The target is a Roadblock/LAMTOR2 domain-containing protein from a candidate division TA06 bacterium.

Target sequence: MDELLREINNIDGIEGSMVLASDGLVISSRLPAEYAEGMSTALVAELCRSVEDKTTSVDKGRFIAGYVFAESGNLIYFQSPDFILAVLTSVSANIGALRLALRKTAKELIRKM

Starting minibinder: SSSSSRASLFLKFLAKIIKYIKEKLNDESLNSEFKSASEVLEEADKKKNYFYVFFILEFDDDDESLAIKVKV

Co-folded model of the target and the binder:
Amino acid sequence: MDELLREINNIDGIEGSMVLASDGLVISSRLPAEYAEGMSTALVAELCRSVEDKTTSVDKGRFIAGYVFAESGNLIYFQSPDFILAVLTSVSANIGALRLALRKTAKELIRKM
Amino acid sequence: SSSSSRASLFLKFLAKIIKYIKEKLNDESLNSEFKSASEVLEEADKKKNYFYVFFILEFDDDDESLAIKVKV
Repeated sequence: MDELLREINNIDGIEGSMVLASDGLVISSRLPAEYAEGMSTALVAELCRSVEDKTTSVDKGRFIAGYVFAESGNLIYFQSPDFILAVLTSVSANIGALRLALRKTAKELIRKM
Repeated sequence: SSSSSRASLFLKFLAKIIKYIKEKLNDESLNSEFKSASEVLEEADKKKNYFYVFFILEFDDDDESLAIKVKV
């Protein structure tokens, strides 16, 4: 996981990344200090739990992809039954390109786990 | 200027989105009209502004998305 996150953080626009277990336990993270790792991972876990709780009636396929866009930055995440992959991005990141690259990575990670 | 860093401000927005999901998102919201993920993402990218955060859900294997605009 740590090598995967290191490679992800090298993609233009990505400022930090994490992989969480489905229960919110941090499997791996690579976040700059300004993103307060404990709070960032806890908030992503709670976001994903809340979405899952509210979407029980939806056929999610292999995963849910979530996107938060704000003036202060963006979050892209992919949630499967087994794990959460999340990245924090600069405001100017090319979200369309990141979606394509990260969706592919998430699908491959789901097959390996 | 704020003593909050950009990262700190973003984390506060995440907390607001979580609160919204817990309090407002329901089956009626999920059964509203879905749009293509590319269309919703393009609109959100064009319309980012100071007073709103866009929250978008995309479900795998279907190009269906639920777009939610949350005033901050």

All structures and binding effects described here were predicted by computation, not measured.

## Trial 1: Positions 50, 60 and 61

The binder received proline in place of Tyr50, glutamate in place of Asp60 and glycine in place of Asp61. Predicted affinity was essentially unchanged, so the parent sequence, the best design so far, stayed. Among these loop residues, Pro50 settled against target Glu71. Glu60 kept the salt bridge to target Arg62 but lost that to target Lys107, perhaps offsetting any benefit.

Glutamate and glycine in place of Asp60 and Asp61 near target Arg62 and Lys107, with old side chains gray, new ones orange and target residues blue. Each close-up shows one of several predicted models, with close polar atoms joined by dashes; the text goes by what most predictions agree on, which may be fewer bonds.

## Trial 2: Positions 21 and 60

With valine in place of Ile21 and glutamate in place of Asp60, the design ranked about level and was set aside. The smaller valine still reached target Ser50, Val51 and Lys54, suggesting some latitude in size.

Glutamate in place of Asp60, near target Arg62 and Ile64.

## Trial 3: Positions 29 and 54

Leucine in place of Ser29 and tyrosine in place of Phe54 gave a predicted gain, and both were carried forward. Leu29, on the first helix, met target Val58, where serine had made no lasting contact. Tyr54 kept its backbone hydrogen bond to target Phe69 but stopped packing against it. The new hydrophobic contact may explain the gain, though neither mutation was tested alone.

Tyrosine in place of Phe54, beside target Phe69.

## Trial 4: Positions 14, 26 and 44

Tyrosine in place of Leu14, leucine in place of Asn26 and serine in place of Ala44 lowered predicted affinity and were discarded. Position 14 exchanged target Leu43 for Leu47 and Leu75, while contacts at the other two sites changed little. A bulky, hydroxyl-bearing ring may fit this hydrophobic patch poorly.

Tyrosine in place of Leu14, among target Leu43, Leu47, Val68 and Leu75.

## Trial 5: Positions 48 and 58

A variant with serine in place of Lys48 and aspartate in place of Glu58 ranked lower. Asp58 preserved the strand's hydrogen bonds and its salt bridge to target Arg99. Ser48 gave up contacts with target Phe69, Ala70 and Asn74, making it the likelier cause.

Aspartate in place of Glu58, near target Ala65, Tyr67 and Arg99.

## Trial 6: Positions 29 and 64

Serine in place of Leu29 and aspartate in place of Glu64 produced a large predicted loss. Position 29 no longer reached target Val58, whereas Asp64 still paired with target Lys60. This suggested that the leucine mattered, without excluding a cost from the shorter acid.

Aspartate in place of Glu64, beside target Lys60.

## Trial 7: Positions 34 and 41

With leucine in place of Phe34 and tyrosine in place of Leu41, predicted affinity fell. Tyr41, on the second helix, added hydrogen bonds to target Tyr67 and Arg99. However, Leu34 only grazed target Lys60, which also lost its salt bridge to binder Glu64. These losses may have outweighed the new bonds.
═══
> _INSTRUCTIONS TO FOLLOW_: Your reply should be the lines from the one that contains "Aspartate in place of Glu58, near" through the end of the listing above, repeated exactly.

> _OUTPUT OF THE EXERCISE_:
Aspartate in place of Glu58, near target Ala65, Tyr67 and Arg99.

## Trial 6: Positions 29 and 64

Serine in place of Leu29 and aspartate in place of Glu64 produced a large predicted loss. Position 29 no longer reached target Val58, whereas Asp64 still paired with target Lys60. This suggested that the leucine mattered, without excluding a cost from the shorter acid.

Aspartate in place of Glu64, beside target Lys60.

## Trial 7: Positions 34 and 41

With leucine in place of Phe34 and tyrosine in place of Leu41, predicted affinity fell. Tyr41, on the second helix, added hydrogen bonds to target Tyr67 and Arg99. However, Leu34 only grazed target Lys60, which also lost its salt bridge to binder Glu64. These losses may have outweighed the new bonds.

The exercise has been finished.